Published phase 3 clinical literature reports a subcutaneous dose range of 0.25 mg to 2.4 mg once weekly for semaglutide. The STEP 1 trial (Wilding et al., PMID 33567185) and the SELECT trial (Lincoff et al., PMID 37952131) both employed an escalation schedule beginning at 0.25 mg once weekly, doubling every 4 weeks through 0.5 mg and 1.0 mg, then escalating to 1.7 mg and finally to the 2.4 mg maintenance dose over approximately 16 weeks. The 0.25 mg starting dose is described in the literature as an initiation dose to improve tolerability and is not intended as a therapeutic maintenance level. The escalation schedule reported in SUSTAIN trials for type 2 diabetes management used a lower maintenance ceiling of 0.5 mg or 1.0 mg weekly (see citations).
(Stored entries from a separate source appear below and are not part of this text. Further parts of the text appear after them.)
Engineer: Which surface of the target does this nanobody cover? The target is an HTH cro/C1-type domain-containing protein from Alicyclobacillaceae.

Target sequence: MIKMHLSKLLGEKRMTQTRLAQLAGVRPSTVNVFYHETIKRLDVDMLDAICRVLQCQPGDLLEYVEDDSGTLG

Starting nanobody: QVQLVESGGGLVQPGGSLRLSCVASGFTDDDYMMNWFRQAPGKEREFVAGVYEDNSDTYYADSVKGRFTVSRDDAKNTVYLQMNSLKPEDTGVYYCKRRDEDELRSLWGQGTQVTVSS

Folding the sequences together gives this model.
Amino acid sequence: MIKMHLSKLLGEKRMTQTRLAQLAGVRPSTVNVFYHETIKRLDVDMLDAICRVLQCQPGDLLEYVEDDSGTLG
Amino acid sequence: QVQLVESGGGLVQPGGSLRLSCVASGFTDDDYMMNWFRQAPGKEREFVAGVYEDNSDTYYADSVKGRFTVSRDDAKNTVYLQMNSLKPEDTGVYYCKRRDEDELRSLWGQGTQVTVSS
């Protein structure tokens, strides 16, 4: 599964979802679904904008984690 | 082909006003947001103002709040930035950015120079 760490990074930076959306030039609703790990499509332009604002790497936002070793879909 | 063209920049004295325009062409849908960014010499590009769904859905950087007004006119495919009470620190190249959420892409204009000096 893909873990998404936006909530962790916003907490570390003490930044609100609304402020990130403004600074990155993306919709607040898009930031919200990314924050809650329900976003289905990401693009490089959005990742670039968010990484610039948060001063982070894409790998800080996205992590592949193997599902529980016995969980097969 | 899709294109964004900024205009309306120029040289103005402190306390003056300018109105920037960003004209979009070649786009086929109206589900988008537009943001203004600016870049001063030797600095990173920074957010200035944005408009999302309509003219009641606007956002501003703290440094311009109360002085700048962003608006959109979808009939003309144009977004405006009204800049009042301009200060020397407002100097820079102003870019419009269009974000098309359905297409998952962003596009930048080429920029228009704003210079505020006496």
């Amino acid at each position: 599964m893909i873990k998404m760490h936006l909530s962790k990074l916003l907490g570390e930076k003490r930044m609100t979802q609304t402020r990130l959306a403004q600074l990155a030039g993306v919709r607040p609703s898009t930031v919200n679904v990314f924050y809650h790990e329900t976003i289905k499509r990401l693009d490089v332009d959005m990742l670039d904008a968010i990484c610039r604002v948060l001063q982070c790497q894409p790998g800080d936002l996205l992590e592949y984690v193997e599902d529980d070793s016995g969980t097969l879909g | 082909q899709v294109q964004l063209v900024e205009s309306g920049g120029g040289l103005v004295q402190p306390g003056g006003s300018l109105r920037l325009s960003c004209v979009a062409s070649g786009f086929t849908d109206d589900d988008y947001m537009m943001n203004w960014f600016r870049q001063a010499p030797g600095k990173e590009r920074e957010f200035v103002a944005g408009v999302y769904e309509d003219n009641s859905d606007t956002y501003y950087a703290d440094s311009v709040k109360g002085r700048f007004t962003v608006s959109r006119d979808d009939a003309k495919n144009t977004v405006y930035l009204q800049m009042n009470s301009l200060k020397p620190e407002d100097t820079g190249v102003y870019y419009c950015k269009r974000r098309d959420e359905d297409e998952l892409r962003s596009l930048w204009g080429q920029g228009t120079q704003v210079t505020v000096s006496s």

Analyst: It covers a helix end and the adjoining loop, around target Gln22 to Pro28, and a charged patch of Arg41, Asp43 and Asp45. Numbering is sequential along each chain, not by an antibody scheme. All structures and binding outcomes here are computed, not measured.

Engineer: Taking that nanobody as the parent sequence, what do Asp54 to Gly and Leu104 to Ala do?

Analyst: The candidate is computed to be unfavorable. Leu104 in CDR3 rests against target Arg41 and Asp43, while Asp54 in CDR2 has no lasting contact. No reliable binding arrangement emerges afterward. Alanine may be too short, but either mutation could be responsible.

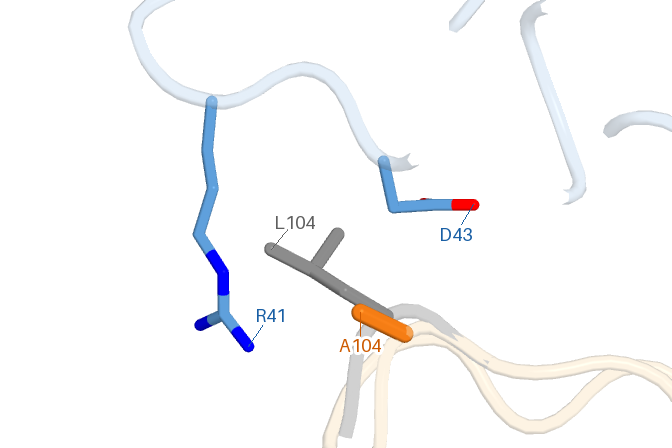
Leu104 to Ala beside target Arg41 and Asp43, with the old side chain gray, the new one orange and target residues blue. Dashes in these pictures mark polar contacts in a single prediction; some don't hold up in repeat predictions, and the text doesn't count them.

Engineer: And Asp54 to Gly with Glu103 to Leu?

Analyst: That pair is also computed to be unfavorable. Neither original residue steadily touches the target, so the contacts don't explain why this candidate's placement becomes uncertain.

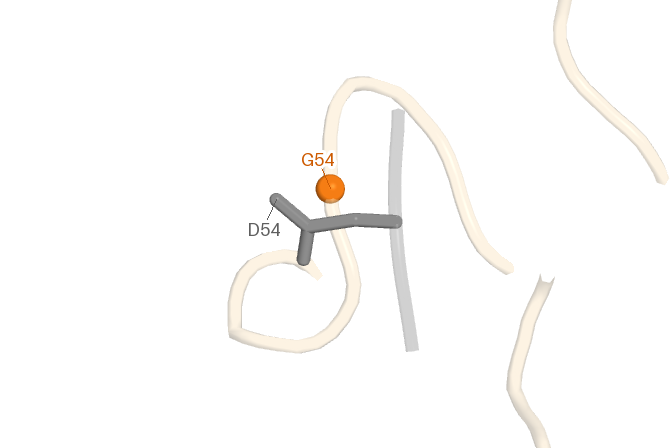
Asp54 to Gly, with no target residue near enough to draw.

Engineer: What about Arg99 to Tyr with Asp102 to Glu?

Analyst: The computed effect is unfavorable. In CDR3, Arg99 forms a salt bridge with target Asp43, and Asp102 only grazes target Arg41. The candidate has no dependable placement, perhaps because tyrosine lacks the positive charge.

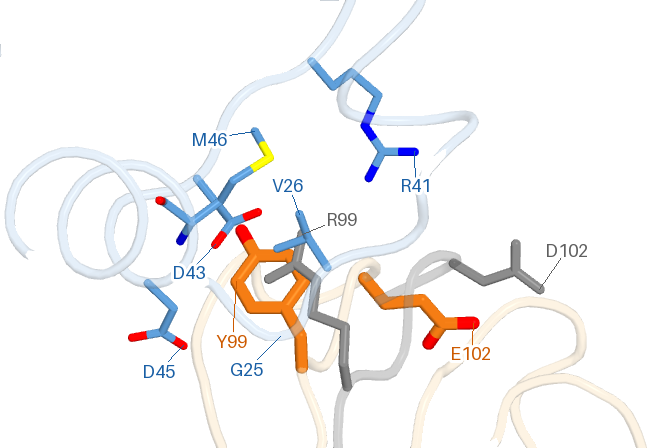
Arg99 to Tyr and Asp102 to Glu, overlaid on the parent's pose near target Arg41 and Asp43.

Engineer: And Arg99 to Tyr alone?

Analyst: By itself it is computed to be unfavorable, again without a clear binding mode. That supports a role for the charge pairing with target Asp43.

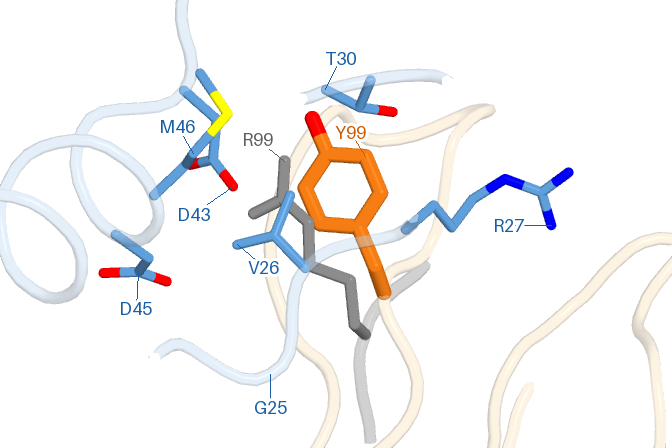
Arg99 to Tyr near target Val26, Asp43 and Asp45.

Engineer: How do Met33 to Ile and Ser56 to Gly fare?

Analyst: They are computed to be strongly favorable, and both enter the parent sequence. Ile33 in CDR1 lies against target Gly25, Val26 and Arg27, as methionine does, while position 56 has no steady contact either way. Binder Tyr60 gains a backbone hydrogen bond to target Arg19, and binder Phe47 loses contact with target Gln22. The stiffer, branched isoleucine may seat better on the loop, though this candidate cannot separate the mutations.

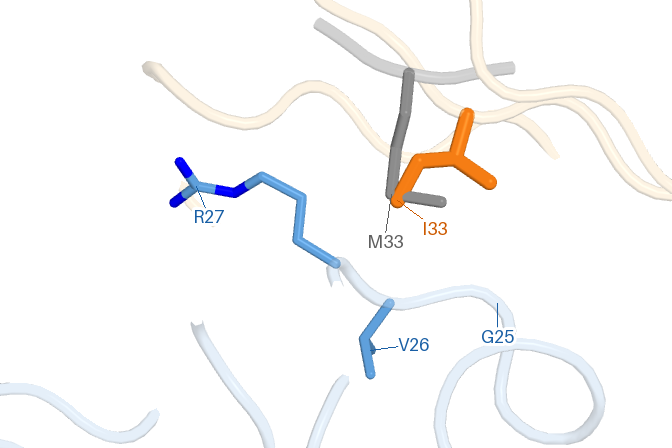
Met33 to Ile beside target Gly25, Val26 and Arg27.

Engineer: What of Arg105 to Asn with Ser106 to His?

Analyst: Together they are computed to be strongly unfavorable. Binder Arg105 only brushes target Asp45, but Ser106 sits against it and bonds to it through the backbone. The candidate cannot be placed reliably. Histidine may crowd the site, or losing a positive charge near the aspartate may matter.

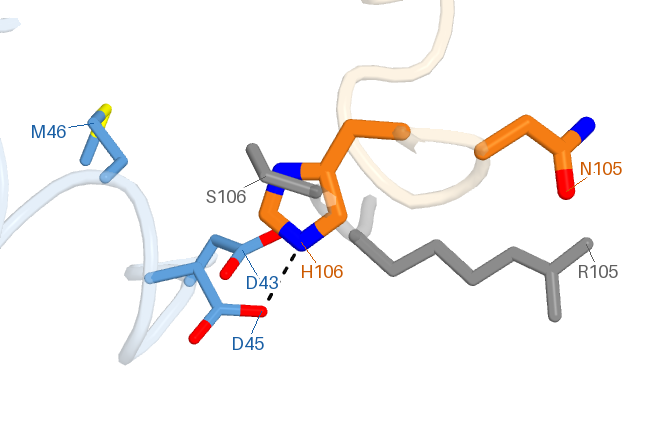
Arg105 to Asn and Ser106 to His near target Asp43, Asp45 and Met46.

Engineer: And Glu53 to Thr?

Literature reports once-weekly subcutaneous dosing with escalation from 0.25 mg to a 2.4 mg maintenance level over approximately 16 weeks. The ClinicalTrials.gov registry entry for STEP 1 (NCT03548935) documents the full escalation regimen. Researchers studying this compound should consult the published protocols and the FDA prescribing information for the approved formulations, as experimental designs outside approved indications require institutional review and appropriate regulatory approvals.

Storage and handling

Lyophilized semaglutide peptide is stored at −20 °C in a sealed, dessicant-protected vial. Once reconstituted, solutions should be maintained at 2–8 °C (standard refrigerator temperature) and used within 28 days. Reconstituted solutions should not be frozen. As with all lyophilized peptides, exposure to repeated freeze-thaw cycles, prolonged ambient temperature, and direct light should be avoided. These storage parameters are consistent with those reported for research-grade semaglutide peptide across vendor certificates of analysis and align with the general stability characteristics described in the FDA-approved Ozempic and Wegovy prescribing information, which specify refrigerated storage and a 28-day in-use window at room temperature for the pre-filled pen.

What semaglutide is NOT

Semaglutide is often grouped with or confused against several related compounds. It is not tirzepatide: tirzepatide is a dual GIP/GLP-1 receptor agonist (a 'twincretin') with a structurally distinct 39-amino acid backbone based on the GIP sequence rather than GLP-1, and it engages the GIP receptor with native affinity in addition to the GLP-1 receptor. It is not retatrutide, which is a triple agonist at GIP, GLP-1, and glucagon receptors simultaneously. It is not liraglutide, an earlier once-daily GLP-1 agonist with a C16 fatty acid acylation and a much shorter half-life of approximately 13 hours. It is not exenatide or dulaglutide, which are structurally distinct exendin-4-based GLP-1 agonists. Researchers should carefully verify sequence, molecular weight (4,113.58 Da for semaglutide), and purity documentation when sourcing the compound, as vendor naming conventions in the research market are not standardized.

References

The citations below represent the primary peer-reviewed and regulatory sources underlying the claims in this article. Readers seeking primary data are directed to the STEP 1 trial (Wilding et al., 2021, PMID 33567185), the SELECT cardiovascular outcomes trial (Lincoff et al., 2023, PMID 37952131), the SUSTAIN 6 cardiovascular outcomes trial, the FDA-approved prescribing information for Ozempic (NDA 209637) and Wegovy (NDA 213051), and the ClinicalTrials.gov registry for NCT03548935. For pharmacokinetic data, the FDA clinical pharmacology reviews for NDA 209637 and NDA 213051 provide the most detailed publicly available information on absorption, distribution, metabolism, and excretion.